中国政府は死者を“計7人”と発表したが…
見方を変えれば、中国企業の製造した治療薬よりも、主要先進国の治療薬を手に入れなければ身の安全を守ることは難しいと危機感を強める人は増えていると考えられる。感染から身を守らなければならないという人々の危機感、防衛本能は一段と高まり、休日の北京市内は閑散としている。飲食などのデリバリー、物流などさまざまな分野で人手は不足している。状況は2020年春先、厳格なロックダウンによって人の移動が徹底して制限された武漢市を彷彿とさせる。
また、経済の中心地である上海市では、年明けを控える中で例年のにぎわいが見られないようだ。上海市などでは対面からオンラインに授業を切り替えるよう指示が出された。内陸部や農村地帯における状況はさらに厳しいと推察される。
その状況下、12月18日に2人、19日には5人の新型コロナウイルス感染による死者が確認されたと共産党政権は発表した。対して、SNS上では犠牲者はそれよりも多いとの投稿が相次いだ。医療逼迫の解消のために動員されている医学生の反発も高まっている。海外からも懸念が示されている。米ワシントン大学の保健指標評価研究所(IHME)は2023年、中国の新型コロナウイルス感染による死者数は100万人を上回るとの予想を公表した。
なぜ十分な準備が進められなかったのか
当初、共産党政権は徐々にゼロコロナ政策を緩和する考えだった。その一つには市民の不満への配慮があっただろう。また、土地譲渡益の減少によって地方政府の財政状況は悪化している。その状況下で、大規模検査や厳格な移動制限を続ければ、地方財政の悪化リスクは一段と上昇するだろう。
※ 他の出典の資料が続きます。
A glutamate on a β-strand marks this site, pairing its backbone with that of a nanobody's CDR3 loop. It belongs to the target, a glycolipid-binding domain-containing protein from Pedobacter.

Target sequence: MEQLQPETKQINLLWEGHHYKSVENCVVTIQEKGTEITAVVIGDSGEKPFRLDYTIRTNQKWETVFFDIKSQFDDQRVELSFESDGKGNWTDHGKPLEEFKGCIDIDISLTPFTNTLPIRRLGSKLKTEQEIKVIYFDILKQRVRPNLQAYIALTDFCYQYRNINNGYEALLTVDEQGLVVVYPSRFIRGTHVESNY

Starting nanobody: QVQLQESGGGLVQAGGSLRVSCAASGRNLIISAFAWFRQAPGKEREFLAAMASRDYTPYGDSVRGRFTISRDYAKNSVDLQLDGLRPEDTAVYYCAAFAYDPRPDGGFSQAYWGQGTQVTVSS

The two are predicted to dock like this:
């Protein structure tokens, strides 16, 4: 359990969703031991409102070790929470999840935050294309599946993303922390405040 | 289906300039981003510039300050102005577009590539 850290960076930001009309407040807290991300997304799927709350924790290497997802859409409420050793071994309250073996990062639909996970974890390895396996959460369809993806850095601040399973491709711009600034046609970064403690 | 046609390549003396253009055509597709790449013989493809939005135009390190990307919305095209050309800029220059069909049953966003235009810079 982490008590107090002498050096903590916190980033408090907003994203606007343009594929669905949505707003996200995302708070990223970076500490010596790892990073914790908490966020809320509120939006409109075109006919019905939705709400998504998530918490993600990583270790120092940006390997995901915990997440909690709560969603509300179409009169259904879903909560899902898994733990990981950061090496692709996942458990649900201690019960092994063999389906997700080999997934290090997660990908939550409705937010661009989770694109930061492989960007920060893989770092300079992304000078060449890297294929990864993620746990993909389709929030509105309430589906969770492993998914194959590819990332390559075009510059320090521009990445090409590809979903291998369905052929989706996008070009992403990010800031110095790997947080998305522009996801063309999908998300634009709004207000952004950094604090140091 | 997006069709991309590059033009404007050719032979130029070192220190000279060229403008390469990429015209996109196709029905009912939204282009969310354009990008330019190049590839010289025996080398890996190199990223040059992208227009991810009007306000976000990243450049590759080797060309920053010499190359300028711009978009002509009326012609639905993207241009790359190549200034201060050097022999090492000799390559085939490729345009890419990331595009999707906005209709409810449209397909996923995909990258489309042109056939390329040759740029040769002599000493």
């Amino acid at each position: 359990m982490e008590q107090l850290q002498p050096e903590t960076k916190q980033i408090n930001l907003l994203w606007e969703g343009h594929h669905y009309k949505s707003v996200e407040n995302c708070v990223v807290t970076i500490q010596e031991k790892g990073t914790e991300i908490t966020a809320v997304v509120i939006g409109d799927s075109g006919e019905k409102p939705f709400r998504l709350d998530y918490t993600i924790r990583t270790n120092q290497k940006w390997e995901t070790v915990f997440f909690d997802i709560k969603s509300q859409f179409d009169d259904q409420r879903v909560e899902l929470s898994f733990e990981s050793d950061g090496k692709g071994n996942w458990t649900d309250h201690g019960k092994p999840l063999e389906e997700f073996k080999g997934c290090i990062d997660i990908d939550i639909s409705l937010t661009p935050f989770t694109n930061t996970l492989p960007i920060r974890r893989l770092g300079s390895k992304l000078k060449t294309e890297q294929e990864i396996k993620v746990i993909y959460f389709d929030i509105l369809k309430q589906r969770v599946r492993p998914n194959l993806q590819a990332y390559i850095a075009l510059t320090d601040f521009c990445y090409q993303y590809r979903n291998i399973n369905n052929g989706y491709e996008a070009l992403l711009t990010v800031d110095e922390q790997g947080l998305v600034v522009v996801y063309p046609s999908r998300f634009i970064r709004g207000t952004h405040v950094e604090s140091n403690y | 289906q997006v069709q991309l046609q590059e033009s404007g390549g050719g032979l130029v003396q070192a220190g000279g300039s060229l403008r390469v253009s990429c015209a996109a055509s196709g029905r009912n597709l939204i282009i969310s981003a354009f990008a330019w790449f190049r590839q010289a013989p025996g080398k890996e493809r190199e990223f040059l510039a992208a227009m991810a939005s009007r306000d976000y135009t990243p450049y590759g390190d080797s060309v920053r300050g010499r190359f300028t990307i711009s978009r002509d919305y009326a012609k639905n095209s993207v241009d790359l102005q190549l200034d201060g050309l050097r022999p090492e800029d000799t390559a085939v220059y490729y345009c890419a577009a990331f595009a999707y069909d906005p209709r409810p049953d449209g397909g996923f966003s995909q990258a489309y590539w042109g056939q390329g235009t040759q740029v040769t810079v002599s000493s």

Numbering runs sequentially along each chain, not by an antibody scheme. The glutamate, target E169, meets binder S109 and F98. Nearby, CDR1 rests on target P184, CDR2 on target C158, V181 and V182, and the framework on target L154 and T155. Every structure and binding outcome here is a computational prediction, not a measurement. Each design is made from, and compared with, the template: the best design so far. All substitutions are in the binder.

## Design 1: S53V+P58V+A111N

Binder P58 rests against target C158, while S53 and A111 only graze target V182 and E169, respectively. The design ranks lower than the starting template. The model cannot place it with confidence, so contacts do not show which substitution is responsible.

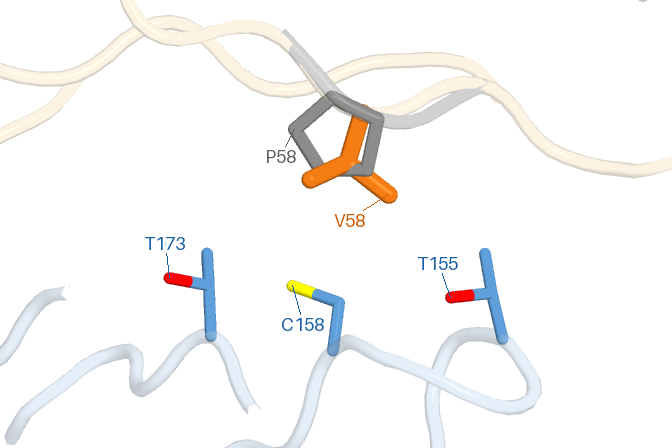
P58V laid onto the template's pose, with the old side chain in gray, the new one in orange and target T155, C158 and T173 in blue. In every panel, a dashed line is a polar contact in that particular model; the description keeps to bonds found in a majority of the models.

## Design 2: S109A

そうした展開を避けるために、12月上旬以降、ゼロコロナは緩和された。ただ、その準備は十分ではなかった。特に、医療体制の逼迫度の高まりはかなり深刻とみられる。12月21日、WHOは中国の病院は満床に近づいているとの見解を示した。中国は海外の事例を参考に、ウィズコロナの準備を十分に進めることができていなかったと考えられる。
背景には、共産党政権全体を貫く人々の意思決定メカニズムが大きく影響しただろう。共産党の幹部にとって最も重要なことは、習近平総書記をトップとする最高指導部の指示を徹底して守り、命令と計画に従った行動を重ねることにあるようだ。過去にもそうした価値観を確認するケースはあった。